黒部川・上ノ廊下を断念――増水で転戦した東沢谷

夜中、トイレに起きたときも、雨はまだ降り続いていた。

「上ノ廊下、行けへんかもしれんなぁ……」

そう思いながら朝を迎え、起きてから情報を集めると、やはり上ノ廊下は濁りが出ているらしい。

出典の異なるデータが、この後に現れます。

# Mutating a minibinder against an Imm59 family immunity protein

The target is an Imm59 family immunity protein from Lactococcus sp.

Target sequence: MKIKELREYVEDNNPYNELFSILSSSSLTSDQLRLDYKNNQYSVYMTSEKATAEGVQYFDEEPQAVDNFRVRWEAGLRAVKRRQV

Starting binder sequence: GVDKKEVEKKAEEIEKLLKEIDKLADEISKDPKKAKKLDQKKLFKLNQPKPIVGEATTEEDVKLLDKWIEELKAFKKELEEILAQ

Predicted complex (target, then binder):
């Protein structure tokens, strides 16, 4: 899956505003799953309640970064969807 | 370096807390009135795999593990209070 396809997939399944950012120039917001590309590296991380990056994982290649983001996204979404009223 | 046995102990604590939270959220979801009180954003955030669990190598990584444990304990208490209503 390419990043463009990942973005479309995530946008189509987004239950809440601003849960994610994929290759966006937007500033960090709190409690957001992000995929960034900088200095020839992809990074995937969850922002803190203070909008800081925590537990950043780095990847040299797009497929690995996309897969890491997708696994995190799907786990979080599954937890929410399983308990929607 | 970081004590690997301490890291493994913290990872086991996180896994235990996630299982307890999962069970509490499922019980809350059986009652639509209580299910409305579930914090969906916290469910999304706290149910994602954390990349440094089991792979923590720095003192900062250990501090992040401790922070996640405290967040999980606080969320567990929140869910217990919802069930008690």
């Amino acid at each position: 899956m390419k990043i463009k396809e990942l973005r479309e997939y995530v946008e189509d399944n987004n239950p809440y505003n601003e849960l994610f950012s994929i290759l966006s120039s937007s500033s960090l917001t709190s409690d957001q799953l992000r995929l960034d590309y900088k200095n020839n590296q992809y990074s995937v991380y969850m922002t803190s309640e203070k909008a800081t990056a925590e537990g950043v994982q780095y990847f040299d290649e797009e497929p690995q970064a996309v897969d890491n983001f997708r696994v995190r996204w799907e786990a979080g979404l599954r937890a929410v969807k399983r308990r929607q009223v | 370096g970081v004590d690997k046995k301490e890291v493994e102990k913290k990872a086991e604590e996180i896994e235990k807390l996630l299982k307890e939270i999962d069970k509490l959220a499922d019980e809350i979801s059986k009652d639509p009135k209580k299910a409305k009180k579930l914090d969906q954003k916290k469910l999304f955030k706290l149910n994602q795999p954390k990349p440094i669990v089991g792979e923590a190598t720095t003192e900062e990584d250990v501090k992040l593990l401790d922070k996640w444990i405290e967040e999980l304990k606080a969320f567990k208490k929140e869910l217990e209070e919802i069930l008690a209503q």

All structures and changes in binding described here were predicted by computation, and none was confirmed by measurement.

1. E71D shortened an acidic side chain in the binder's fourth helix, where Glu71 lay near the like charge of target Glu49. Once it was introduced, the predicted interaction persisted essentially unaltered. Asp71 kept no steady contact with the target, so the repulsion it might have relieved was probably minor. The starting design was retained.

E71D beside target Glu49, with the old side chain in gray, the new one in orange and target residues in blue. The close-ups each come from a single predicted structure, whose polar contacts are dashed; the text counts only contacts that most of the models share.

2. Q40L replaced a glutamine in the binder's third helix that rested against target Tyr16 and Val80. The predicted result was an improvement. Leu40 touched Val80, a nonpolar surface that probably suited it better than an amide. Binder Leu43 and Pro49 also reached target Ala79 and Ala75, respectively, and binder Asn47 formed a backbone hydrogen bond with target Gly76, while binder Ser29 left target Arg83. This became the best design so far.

小雨とはいえ明け方まで降り続いていたので、水量も多いだろう。
昨晩の情報どおり、今日は東沢谷へ転戦することにした。

東沢谷は、奥黒部ヒュッテから左右に延びる谷の一つ。
その末端から遡行を開始する。

……まあ、単に情報がないだけなんやけど(笑)。

遡行を開始してすぐ、ゴルジュになった。

そして、とにかく水がめちゃくちゃ綺麗!

ただ、このときの水量が多いのか少ないのかは分からないけど、今の水量では、とても突破できそうにない。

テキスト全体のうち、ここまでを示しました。